11. M. B ne peut pas utilement se prévaloir des dispositions de l’article L. 211-3 du code des relations entre le public et l’administration à l’appui de son moyen tiré de l’insuffisance de motivation de la décision du 7 février 2025 portant assignation à résidence dès lors que la motivation de ces décisions est explicitement prévue par l’article L. 732-1 du code de l’entrée et du séjour des étrangers et du droit d’asile. En tout état de cause, cette décision est suffisamment motivée en droit par le visa notamment du 1° de l’article L. 731-3 du code de l’entrée et du séjour des étrangers et du droit d’asile et est suffisamment motivée en fait par la mention de ce que l’intéressé, qui a fait l’objet d’une obligation de quitter le territoire français prise par la préfète de Meurthe-et-Moselle le 7 février 2025 et qui justifie d’une adresse à Orléans, ne peut immédiatement ni regagner son pays d’origine, ni se rendre dans un autre pays.

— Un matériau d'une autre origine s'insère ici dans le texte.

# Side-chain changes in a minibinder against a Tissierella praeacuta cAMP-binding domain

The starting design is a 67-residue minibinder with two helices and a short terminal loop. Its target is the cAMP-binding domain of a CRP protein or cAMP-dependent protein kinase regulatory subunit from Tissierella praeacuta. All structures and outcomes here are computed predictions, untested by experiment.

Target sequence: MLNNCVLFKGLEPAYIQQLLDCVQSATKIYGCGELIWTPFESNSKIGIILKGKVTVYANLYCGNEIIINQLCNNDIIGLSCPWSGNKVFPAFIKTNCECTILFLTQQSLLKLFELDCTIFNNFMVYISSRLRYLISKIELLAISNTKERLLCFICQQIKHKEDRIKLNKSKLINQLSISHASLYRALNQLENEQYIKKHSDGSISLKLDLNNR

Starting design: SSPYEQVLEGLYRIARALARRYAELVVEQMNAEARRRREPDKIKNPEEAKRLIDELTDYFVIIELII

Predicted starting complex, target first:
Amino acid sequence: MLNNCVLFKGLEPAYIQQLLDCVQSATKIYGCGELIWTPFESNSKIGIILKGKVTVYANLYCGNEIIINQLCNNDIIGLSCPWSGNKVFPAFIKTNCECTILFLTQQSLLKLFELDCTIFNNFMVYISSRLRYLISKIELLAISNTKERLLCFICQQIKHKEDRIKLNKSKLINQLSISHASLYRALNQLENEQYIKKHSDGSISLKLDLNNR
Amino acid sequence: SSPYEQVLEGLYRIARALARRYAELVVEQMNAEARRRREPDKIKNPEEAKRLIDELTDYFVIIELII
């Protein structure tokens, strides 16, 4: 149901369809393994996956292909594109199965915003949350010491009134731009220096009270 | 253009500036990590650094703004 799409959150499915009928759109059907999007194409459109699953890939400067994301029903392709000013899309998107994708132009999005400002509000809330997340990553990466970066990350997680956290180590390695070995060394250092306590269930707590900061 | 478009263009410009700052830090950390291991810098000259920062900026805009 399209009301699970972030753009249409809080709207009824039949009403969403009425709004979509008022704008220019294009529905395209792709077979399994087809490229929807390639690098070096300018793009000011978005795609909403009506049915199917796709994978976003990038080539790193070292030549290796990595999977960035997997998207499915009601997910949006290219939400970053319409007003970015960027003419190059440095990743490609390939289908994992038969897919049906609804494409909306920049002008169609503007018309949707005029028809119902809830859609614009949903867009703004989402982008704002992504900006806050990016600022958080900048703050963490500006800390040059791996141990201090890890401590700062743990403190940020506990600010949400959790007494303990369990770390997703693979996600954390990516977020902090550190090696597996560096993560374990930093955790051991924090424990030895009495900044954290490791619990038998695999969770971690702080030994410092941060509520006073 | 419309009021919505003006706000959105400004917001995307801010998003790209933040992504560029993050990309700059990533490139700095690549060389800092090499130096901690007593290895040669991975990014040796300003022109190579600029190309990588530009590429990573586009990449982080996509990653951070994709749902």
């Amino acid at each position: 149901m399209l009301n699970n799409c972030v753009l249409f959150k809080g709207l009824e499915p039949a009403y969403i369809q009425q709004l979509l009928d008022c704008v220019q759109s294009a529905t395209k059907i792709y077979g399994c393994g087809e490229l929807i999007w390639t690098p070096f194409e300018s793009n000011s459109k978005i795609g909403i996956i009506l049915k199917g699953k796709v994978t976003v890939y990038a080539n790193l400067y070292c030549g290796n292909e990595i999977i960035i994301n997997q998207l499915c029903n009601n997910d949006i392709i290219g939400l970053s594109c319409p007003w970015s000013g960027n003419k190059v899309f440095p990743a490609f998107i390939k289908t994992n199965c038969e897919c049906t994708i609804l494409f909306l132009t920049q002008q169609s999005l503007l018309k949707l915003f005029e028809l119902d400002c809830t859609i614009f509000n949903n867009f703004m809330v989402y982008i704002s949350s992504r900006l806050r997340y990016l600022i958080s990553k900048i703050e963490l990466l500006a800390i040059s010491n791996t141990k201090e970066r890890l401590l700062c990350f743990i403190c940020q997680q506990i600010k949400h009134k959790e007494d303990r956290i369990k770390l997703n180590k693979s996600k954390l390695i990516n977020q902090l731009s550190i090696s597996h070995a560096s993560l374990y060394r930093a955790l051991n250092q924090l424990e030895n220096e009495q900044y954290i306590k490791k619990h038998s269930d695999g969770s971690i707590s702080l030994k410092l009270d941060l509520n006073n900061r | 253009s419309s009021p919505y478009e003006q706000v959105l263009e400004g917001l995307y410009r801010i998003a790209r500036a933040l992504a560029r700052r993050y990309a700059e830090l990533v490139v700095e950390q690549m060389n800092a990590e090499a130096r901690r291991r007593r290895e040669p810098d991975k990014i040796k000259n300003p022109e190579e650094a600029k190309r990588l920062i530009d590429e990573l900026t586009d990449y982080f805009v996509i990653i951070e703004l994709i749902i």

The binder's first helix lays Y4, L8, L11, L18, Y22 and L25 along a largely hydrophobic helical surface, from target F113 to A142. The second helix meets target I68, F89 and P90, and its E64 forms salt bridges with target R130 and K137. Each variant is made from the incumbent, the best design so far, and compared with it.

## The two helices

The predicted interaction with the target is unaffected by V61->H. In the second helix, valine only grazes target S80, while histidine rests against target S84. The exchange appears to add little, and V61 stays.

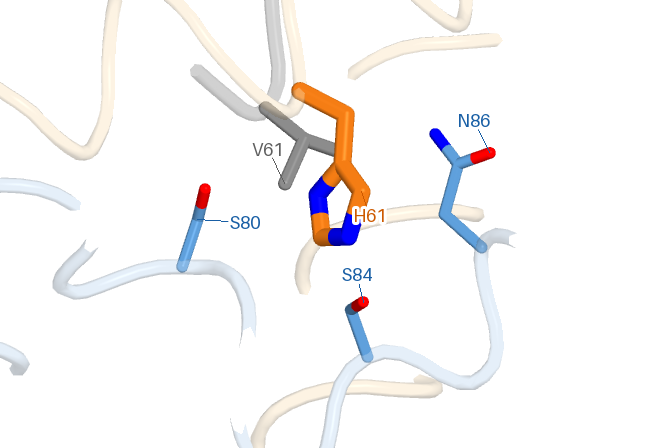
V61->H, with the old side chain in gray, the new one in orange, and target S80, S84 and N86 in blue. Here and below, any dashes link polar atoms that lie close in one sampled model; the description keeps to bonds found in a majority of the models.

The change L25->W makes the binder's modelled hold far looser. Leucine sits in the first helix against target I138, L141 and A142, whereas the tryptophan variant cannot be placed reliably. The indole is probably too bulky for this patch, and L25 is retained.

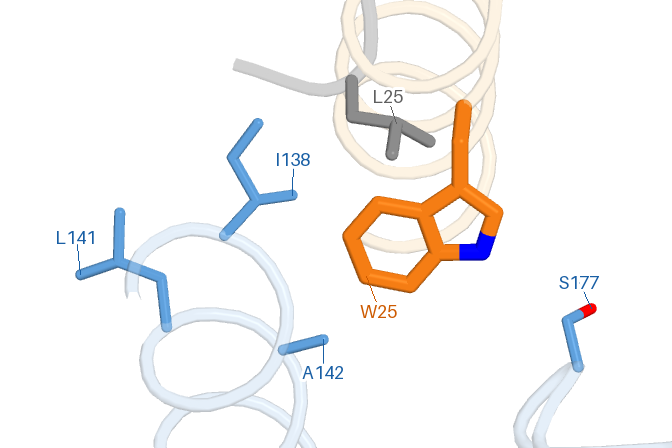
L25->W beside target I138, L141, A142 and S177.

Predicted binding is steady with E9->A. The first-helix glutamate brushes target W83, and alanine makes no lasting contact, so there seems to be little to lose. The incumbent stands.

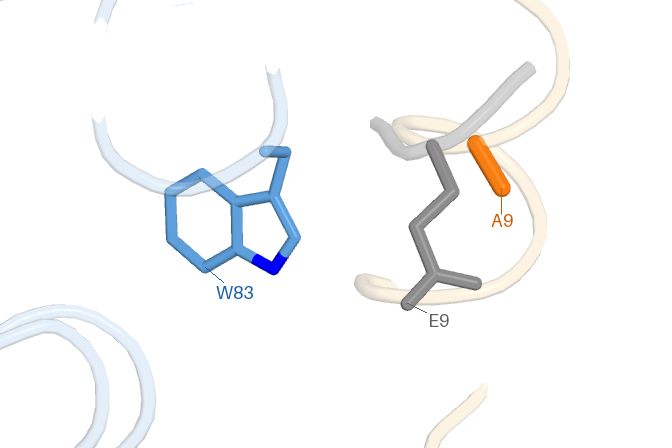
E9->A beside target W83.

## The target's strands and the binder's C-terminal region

Par suite, le moyen tiré de l’insuffisance de motivation de la décision attaquée doit être en tout état de cause écarté comme manquant en fait.
12. Il résulte de ce qui précède que les conclusions à fin d’annulation présentées par M. B doivent être rejetées.
Sur les autres conclusions :
13. Eu égard à ce qui vient d’être énoncé, les conclusions de M. B à fin d’injonction doivent être, en tout état de cause, écartées, ainsi que celles présentées au titre des frais liés au litige.
D E C I D E :
Article 1er : Les requêtes n°s 2500598 et 2500667 de M. B sont rejetées.
Article 2 : Le présent jugement sera notifié à M. A B, à la préfète du Loiret et à la préfète de Meurthe-et-Moselle.
Rendu public par mise à disposition au greffe le 17 mars 2025.
La magistrate désignée,
Sophie LESIEUXLa greffière,
Sébastien BIRCKEL
La République mande et ordonne à la préfète du Loiret et à la préfète de Meurthe-et-Moselle en ce qui les concerne ou à tous huissiers de justice à ce requis en ce qui concerne les voies de droit commun, contre les parties privées, de pourvoir à l’exécution de la présente décision.